Work request
Search the listing for "hydrogen" and copy every line where it appears.

+ + + + + + +

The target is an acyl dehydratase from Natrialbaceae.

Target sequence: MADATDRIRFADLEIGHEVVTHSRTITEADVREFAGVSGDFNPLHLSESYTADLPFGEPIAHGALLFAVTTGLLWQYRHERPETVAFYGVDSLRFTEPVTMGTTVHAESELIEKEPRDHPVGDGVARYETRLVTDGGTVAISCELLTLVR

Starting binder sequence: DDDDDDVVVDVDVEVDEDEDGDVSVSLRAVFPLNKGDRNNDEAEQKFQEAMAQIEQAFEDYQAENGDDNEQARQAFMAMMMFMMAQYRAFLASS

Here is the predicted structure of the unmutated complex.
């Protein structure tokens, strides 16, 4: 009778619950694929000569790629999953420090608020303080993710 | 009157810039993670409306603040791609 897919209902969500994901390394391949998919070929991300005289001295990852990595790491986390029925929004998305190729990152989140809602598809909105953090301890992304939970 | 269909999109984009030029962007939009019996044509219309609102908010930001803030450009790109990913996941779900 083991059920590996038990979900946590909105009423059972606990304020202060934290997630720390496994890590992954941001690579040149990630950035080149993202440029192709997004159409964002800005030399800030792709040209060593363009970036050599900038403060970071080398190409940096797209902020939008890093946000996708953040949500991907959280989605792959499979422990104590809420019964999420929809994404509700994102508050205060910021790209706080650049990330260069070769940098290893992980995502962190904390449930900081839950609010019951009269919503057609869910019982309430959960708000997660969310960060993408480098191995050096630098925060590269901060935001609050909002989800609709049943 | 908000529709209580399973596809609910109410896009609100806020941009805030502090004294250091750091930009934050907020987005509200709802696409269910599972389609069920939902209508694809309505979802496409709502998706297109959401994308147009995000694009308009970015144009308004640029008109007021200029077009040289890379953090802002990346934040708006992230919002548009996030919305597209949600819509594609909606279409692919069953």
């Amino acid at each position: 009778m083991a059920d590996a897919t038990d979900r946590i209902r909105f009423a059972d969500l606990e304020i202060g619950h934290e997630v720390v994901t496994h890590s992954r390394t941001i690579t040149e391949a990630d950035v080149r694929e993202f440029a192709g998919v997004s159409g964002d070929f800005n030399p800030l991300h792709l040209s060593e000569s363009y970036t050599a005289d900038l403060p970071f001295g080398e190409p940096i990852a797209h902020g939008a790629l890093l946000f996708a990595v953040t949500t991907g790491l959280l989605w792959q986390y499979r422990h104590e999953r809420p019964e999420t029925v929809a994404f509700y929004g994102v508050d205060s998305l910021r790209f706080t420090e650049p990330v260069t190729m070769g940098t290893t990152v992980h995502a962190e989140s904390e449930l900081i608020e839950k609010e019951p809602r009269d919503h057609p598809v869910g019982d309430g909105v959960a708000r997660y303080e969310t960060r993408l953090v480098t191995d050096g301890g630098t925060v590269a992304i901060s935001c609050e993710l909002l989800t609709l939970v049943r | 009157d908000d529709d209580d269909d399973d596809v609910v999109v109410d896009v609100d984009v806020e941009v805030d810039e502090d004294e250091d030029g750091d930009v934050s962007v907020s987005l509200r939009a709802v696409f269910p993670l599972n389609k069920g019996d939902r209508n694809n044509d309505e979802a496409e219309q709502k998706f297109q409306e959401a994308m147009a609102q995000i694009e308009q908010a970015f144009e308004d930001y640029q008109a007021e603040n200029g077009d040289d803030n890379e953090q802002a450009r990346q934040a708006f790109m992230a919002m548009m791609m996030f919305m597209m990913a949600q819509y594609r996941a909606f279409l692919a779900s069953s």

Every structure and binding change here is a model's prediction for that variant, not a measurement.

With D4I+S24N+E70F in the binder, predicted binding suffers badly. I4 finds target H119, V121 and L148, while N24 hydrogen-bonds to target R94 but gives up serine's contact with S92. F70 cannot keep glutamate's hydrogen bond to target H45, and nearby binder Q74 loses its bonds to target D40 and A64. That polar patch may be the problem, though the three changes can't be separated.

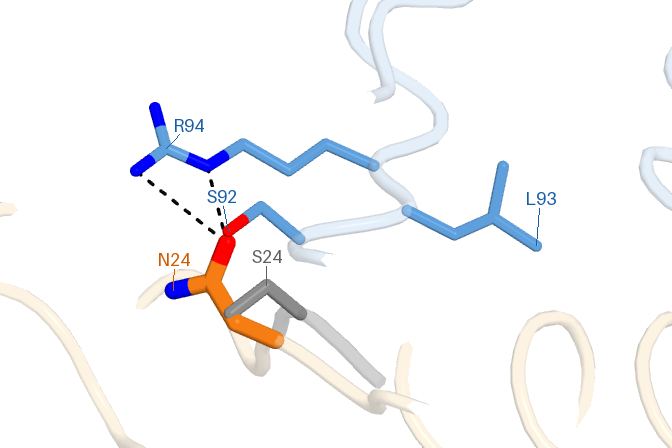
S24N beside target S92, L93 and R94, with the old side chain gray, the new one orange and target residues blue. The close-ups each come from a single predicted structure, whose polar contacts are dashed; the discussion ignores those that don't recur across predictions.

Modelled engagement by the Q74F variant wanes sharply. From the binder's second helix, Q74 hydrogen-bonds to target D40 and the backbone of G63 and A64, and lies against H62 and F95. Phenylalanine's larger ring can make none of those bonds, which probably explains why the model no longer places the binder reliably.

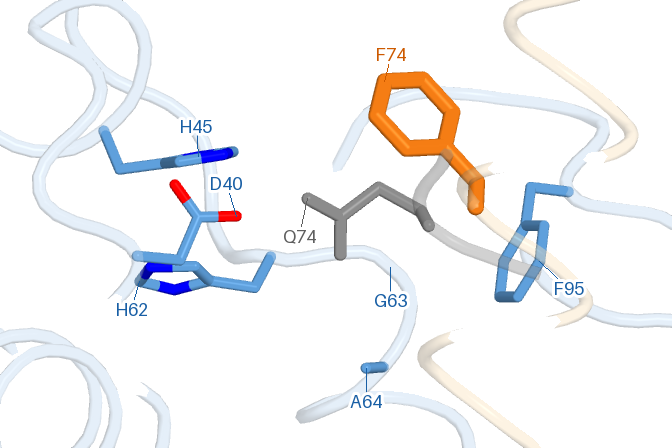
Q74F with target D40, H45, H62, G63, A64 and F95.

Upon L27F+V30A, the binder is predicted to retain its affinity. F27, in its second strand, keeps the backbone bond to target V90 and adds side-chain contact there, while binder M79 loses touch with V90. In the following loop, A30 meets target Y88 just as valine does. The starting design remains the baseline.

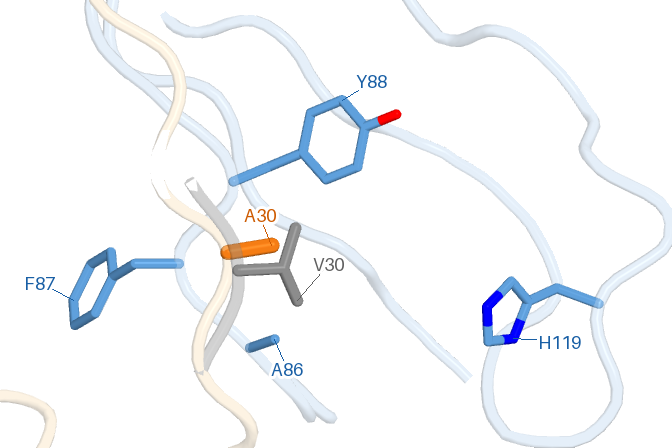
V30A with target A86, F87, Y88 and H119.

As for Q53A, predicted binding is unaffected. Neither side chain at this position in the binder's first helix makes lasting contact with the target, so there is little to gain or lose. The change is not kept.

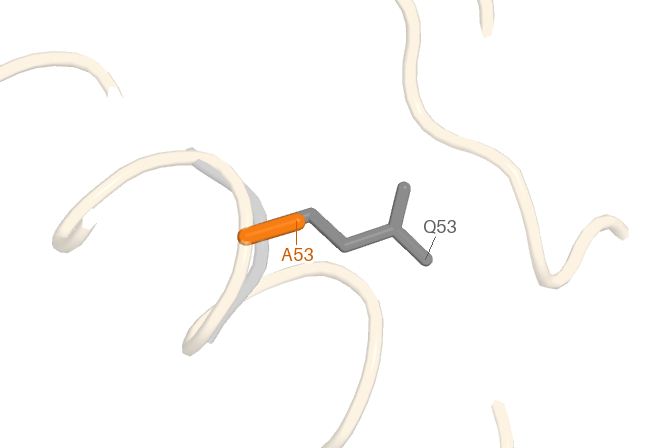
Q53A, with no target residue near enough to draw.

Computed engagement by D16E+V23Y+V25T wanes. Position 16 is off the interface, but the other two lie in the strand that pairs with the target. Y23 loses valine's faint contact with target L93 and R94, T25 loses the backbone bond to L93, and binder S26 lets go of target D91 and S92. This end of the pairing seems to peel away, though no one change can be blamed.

+ + + + + + +

Exercise result
With D4I+S24N+E70F in the binder, predicted binding suffers badly. I4 finds target H119, V121 and L148, while N24 hydrogen-bonds to target R94 but gives up serine's contact with S92. F70 cannot keep glutamate's hydrogen bond to target H45, and nearby binder Q74 loses its bonds to target D40 and A64. That polar patch may be the problem, though the three changes can't be separated.
Modelled engagement by the Q74F variant wanes sharply. From the binder's second helix, Q74 hydrogen-bonds to target D40 and the backbone of G63 and A64, and lies against H62 and F95. Phenylalanine's larger ring can make none of those bonds, which probably explains why the model no longer places the binder reliably.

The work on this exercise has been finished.